Quantifying moderate resolution remote sensing phenology of Louisiana coastal marshes

Abstract

Coastal ecosystems are under multiple stresses ranging from global climate change to regional hazardous weather and human interventions. Coastal marshes in Louisiana are inherently vulnerable to these threats because they are microtidal and inhabit a narrow portion of the intertidal zone. Phenological dynamics of the marshes offer valuable information on the stressors’ impacts, yet they have rarely been reported or compared.

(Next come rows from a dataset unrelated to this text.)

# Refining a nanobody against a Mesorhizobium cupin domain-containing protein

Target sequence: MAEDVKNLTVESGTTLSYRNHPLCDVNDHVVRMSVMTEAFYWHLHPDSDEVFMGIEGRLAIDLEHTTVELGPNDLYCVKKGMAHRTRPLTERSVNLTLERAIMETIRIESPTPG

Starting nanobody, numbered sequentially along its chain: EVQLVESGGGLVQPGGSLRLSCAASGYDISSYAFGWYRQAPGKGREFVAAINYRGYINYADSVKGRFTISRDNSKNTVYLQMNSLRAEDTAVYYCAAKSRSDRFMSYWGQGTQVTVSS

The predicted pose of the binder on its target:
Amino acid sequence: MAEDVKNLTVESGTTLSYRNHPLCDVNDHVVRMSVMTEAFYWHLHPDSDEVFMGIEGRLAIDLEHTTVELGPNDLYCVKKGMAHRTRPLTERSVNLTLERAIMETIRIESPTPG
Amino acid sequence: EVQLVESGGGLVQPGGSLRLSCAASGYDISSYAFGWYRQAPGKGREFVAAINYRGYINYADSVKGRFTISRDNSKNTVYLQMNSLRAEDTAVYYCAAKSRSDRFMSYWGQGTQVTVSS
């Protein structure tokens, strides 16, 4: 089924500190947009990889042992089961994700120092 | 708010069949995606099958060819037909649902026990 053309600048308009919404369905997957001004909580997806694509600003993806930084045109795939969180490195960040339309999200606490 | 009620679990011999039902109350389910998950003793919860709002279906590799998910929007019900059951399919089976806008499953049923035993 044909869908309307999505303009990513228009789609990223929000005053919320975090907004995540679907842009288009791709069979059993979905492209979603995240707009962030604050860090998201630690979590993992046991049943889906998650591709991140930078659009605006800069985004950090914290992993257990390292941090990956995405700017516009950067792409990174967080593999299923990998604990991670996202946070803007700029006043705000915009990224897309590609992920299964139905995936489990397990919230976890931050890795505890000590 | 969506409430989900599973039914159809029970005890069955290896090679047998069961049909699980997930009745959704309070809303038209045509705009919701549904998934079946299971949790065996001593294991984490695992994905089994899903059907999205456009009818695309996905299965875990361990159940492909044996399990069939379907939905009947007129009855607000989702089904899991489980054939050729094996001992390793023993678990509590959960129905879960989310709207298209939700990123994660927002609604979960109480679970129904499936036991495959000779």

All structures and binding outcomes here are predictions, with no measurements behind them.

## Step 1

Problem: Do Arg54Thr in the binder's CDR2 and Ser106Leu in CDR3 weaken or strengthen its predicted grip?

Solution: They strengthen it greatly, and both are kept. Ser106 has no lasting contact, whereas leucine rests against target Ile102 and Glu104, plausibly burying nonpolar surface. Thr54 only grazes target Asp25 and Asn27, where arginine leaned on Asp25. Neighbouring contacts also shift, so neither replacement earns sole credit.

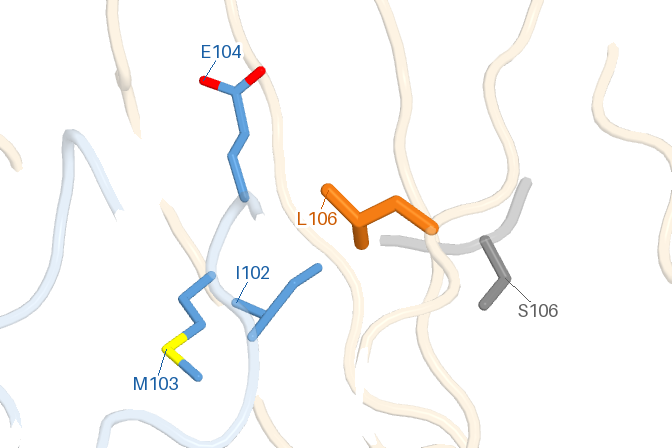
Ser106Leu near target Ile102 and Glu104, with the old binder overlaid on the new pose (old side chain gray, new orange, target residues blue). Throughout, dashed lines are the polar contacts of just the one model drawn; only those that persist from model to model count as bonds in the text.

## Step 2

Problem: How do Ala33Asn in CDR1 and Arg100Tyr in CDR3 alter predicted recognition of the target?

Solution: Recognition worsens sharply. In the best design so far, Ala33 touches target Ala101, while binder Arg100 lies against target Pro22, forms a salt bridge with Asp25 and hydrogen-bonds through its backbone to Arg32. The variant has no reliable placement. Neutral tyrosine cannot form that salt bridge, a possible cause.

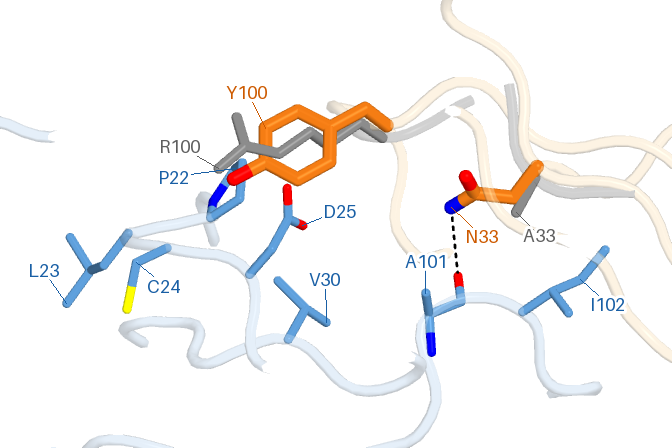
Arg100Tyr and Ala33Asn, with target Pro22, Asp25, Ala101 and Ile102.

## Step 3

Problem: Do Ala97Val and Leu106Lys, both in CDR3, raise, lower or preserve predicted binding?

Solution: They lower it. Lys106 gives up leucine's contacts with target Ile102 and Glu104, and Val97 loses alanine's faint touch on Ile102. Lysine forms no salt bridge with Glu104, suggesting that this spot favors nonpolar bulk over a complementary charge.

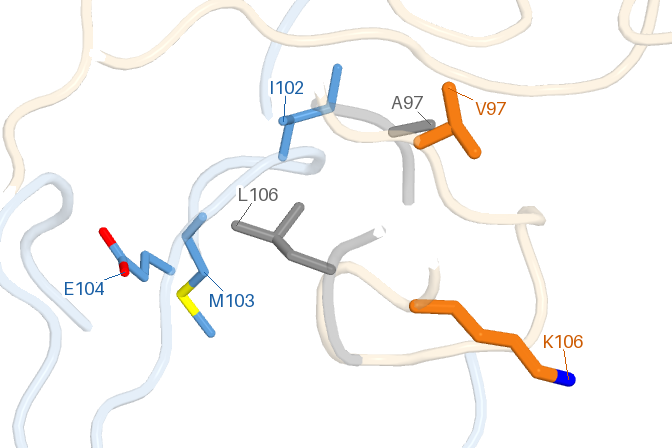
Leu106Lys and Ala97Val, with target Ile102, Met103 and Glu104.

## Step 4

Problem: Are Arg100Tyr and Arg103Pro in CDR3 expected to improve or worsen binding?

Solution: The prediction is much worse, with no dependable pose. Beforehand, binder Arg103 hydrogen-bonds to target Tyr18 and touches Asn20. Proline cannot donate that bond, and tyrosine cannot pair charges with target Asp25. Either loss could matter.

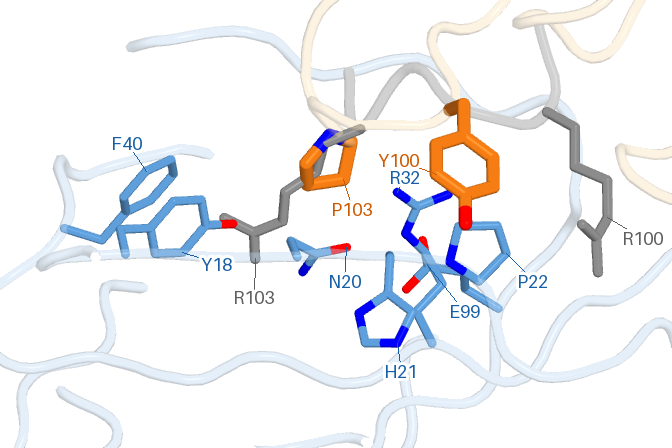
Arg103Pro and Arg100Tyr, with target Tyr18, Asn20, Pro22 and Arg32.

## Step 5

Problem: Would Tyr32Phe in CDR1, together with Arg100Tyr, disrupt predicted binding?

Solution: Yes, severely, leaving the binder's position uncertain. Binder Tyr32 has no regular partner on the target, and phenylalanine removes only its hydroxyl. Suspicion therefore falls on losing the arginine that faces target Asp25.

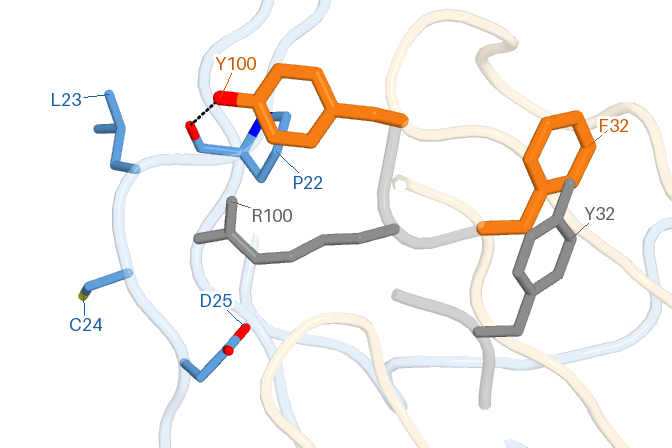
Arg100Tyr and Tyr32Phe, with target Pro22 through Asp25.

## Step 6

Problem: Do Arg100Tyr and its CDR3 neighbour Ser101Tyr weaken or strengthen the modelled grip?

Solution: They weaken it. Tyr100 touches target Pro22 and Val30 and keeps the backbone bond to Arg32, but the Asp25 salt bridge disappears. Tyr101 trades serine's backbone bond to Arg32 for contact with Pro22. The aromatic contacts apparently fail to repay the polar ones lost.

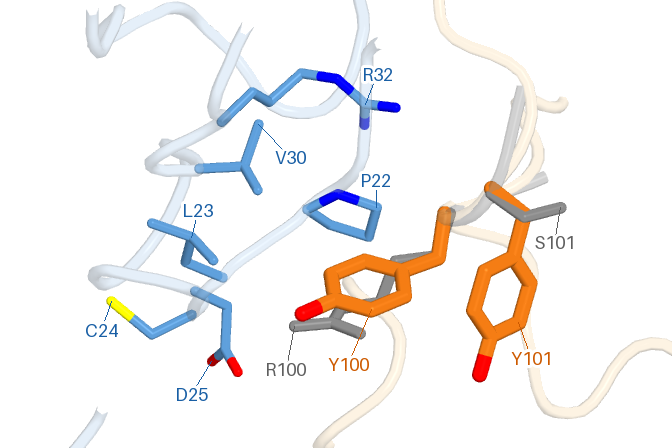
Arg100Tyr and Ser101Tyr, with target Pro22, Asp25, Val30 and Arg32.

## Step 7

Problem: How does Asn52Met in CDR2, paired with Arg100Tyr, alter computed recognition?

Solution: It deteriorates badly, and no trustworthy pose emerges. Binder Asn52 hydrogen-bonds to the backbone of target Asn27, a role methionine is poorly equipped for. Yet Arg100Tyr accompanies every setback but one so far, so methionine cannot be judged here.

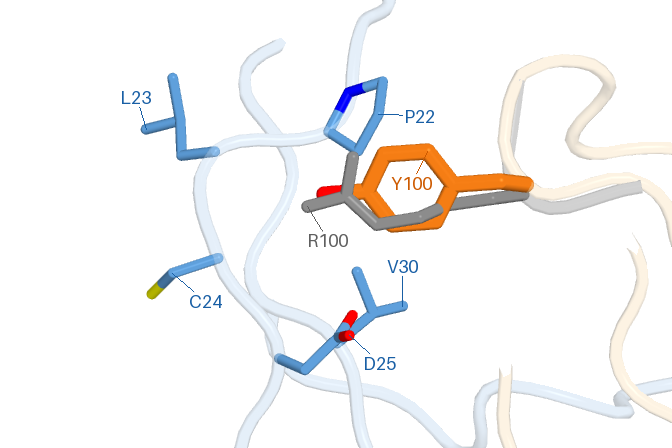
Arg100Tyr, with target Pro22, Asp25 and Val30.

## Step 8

Here, we study the landscape-level phenologies of the marshes under different climatic conditions, using Landsat-derived Normalized Difference Vegetation Index (NDVI) records (30×30m2 spatial resolution) and a nonlinear mixed model that enables a quantitative analysis of nonlinear and piecewise functions involving repeated measures. In 2007 (a normal year), the Gaussian function was the best phenological model for Louisiana coastal marshes (pseudo R2 0.56–0.85), showing that: (1) NDVI of all marshes peaked within one month from late July to mid-August; (2) freshwater marshes had the highest peak NDVI, followed by intermediate, brackish, and saline marshes; and (3) saline marshes had the longest growth duration, followed by brackish, and then intermediate and freshwater marshes. Phenological shifts were found in years featuring extreme weather events: (1) a two-month delay in the peak NDVI day of saline marshes in 1999 (a drought year) compared to 2007; and (2) a shortening in growth duration of all marshes by approximately half in 2005 (a hurricane year). This work presents a methodgology to analyze and predict Louisiana coastal marshes' phenological dynamics in response to current and future stresses.